Input for this task:

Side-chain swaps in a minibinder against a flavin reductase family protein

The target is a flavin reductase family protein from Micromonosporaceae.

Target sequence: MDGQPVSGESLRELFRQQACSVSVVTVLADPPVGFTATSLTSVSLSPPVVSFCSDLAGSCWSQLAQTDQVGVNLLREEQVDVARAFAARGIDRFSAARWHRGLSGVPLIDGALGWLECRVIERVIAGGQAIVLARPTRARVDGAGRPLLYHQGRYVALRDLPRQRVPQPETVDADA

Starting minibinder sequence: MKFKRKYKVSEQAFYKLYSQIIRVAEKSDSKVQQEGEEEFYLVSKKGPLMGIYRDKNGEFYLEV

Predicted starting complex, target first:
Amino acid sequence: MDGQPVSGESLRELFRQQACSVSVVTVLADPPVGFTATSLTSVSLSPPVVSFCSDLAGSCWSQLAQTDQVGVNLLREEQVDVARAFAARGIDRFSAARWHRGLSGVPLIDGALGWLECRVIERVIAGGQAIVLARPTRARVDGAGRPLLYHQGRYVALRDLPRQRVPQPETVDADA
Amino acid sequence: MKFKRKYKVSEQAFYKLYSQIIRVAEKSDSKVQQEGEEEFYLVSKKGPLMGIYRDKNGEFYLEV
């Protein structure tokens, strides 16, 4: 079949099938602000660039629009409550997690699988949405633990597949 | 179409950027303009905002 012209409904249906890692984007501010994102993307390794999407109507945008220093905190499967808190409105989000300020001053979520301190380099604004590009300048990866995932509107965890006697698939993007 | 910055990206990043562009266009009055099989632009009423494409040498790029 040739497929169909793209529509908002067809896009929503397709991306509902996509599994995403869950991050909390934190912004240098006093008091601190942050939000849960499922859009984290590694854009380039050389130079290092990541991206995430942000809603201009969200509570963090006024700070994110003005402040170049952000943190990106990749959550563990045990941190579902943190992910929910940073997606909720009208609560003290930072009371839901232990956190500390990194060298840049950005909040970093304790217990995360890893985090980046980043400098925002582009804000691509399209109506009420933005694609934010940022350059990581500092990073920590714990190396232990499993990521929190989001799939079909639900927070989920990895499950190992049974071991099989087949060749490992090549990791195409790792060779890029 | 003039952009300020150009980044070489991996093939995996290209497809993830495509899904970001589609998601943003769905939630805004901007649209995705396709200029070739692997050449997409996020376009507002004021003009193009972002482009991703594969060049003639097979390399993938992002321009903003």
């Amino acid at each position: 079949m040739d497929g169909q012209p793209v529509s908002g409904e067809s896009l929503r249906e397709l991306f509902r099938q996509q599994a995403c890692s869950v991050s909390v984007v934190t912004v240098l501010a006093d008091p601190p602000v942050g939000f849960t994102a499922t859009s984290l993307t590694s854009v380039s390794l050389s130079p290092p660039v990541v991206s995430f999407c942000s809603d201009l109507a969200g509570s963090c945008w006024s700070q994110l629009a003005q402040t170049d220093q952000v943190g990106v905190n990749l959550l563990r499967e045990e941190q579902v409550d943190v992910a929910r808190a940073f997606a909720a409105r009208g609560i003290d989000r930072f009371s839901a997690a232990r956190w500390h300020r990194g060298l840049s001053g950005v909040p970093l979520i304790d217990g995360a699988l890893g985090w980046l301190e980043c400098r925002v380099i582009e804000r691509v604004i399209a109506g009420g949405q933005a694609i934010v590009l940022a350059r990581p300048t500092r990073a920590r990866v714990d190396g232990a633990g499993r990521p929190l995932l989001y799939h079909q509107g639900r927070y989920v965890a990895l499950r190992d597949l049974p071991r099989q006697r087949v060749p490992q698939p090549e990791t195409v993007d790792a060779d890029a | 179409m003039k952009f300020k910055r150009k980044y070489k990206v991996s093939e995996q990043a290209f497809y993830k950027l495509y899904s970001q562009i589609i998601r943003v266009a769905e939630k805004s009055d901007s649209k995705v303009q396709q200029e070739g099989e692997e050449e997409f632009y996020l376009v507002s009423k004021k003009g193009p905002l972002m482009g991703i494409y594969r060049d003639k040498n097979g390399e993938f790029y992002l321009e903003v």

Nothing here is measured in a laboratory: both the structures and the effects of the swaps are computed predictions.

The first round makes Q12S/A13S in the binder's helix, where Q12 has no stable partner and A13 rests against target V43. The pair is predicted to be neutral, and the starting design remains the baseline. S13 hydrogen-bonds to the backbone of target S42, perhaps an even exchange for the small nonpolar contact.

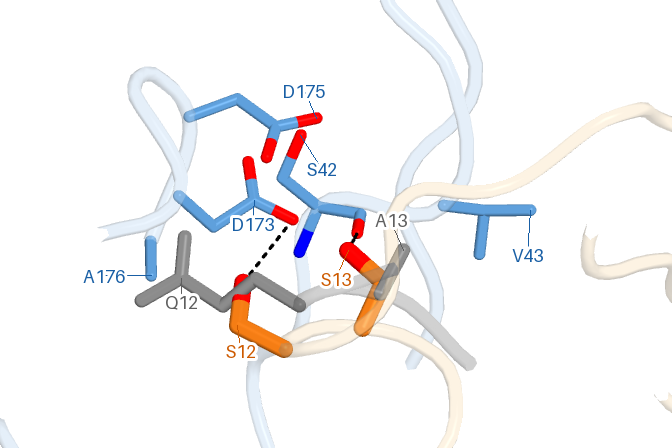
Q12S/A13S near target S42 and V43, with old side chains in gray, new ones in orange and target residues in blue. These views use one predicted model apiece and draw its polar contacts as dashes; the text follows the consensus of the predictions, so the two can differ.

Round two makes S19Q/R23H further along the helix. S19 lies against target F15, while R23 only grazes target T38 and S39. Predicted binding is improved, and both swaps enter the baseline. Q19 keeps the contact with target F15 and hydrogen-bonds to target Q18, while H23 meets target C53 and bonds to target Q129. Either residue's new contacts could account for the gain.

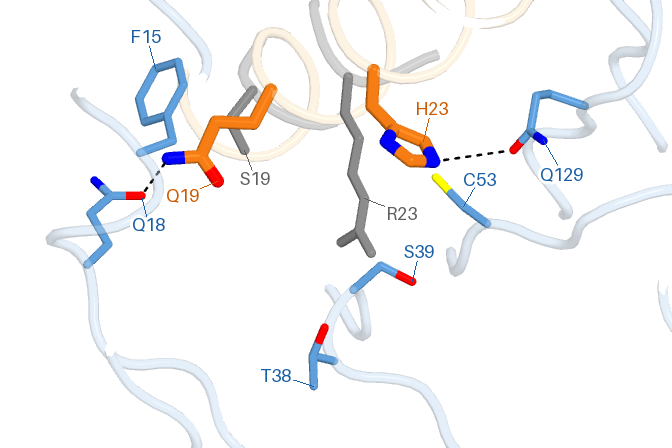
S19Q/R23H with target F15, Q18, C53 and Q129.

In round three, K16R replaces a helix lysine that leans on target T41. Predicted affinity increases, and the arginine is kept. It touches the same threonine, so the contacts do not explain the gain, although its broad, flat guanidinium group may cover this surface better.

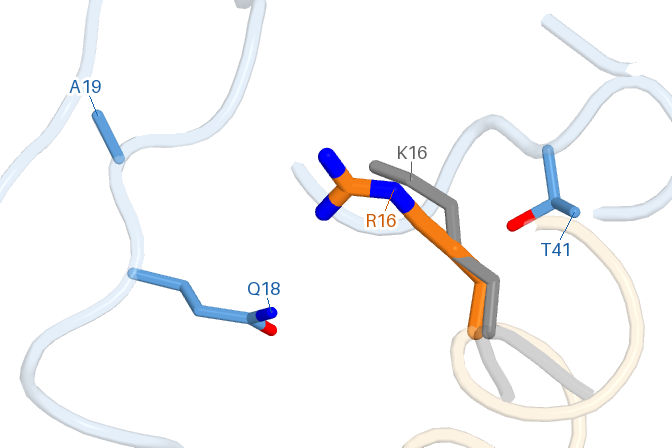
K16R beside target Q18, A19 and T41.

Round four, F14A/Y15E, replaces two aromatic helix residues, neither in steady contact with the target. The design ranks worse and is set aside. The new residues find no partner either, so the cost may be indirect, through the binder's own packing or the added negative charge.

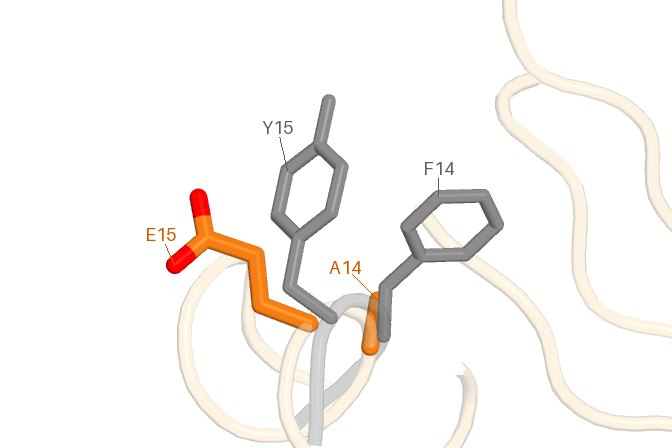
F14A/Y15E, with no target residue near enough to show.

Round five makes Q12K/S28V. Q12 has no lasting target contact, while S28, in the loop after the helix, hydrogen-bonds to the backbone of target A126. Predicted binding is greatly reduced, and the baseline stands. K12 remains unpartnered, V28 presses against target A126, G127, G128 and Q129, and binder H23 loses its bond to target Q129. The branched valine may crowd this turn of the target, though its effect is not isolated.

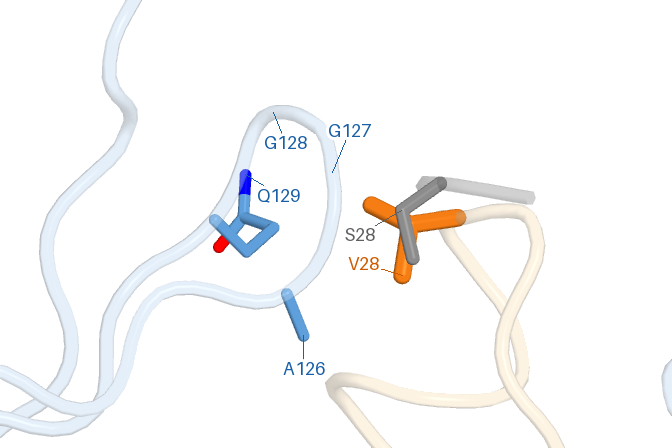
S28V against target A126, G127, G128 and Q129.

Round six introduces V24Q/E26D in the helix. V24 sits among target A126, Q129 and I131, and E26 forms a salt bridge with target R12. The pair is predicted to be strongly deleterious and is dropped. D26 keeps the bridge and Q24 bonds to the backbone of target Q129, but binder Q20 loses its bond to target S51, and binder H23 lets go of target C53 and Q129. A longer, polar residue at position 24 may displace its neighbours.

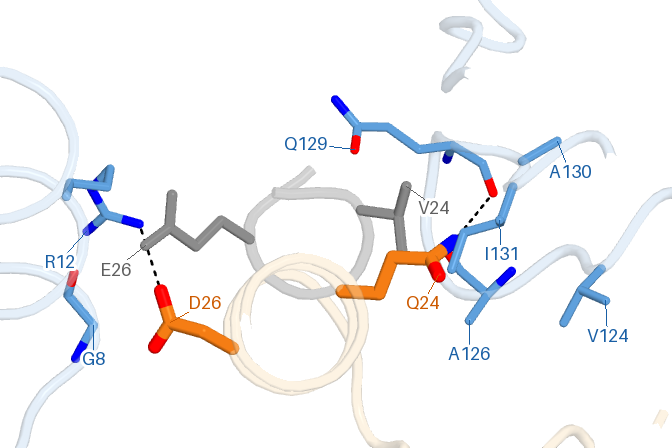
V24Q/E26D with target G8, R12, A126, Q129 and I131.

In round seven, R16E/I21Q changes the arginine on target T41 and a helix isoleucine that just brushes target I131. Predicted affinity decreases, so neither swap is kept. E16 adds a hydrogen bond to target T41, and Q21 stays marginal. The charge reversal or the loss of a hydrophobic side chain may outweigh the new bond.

What you will do:
Could you write out, exactly, each line of the data above from the one containing "V24Q/E26D with target" through the last, including both?

Task solution:
V24Q/E26D with target G8, R12, A126, Q129 and I131.

In round seven, R16E/I21Q changes the arginine on target T41 and a helix isoleucine that just brushes target I131. Predicted affinity decreases, so neither swap is kept. E16 adds a hydrogen bond to target T41, and Q21 stays marginal. The charge reversal or the loss of a hydrophobic side chain may outweigh the new bond.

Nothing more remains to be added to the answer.